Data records
►
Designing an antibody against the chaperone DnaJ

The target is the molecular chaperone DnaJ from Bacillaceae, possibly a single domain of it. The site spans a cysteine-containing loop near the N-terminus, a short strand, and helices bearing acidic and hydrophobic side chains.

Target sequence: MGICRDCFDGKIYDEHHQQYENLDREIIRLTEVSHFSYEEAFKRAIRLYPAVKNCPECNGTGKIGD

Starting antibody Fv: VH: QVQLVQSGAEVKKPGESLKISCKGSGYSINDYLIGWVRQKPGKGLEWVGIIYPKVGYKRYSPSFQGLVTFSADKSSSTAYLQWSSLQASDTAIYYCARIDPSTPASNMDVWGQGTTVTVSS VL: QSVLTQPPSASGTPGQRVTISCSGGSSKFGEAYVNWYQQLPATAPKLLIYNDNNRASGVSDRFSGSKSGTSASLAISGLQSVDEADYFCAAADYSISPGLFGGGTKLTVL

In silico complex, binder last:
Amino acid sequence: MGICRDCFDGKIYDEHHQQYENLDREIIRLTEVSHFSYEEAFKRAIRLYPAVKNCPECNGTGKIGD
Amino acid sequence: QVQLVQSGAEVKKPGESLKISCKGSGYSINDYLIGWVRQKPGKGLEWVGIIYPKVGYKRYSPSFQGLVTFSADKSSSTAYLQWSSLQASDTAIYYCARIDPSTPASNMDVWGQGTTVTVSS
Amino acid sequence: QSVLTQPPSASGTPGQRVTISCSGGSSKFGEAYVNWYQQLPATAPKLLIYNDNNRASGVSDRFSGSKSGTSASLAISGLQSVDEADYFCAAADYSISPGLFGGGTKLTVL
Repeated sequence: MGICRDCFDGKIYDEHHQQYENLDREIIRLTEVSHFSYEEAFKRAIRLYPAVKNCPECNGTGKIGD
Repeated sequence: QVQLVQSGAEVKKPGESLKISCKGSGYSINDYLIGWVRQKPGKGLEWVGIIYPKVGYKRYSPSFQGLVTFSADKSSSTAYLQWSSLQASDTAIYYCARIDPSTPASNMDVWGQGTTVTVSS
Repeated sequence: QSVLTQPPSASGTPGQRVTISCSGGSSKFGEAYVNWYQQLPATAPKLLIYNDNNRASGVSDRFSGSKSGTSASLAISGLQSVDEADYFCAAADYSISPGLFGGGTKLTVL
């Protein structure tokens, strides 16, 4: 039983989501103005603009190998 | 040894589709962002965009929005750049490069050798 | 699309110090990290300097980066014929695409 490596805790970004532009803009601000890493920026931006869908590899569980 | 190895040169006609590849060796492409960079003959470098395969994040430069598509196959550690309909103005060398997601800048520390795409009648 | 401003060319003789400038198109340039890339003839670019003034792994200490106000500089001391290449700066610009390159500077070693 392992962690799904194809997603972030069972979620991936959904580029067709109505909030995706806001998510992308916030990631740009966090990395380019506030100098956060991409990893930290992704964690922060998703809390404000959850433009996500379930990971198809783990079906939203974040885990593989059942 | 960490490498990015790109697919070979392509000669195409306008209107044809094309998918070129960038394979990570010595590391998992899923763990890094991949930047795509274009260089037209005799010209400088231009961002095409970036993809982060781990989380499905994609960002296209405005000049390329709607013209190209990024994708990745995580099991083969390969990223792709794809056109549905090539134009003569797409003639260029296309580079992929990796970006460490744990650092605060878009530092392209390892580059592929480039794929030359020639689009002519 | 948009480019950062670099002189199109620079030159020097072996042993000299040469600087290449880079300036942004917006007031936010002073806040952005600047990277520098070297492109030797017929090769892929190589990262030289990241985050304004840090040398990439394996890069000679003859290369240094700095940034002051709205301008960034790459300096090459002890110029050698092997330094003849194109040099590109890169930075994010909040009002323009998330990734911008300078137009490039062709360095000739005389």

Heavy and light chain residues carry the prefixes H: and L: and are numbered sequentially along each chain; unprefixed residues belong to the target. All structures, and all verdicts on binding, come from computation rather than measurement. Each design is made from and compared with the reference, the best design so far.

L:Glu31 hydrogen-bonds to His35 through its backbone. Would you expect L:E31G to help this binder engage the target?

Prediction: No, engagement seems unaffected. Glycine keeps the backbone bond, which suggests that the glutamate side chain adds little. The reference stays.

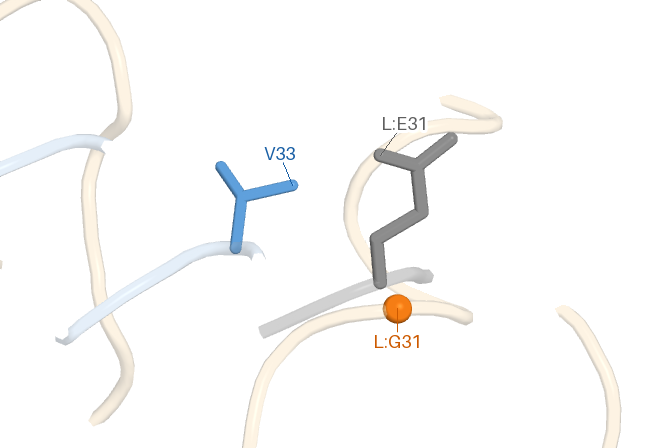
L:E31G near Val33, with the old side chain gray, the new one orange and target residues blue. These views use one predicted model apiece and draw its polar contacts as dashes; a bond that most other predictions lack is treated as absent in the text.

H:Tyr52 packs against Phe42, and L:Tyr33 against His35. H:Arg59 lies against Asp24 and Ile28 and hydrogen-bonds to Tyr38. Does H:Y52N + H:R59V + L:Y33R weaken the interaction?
◄
• Task details:
Your response should be each line that includes the word "near", copied from the records.

• Answer below:
The target is the molecular chaperone DnaJ from Bacillaceae, possibly a single domain of it. The site spans a cysteine-containing loop near the N-terminus, a short strand, and helices bearing acidic and hydrophobic side chains.
L:E31G near Val33, with the old side chain gray, the new one orange and target residues blue. These views use one predicted model apiece and draw its polar contacts as dashes; a bond that most other predictions lack is treated as absent in the text.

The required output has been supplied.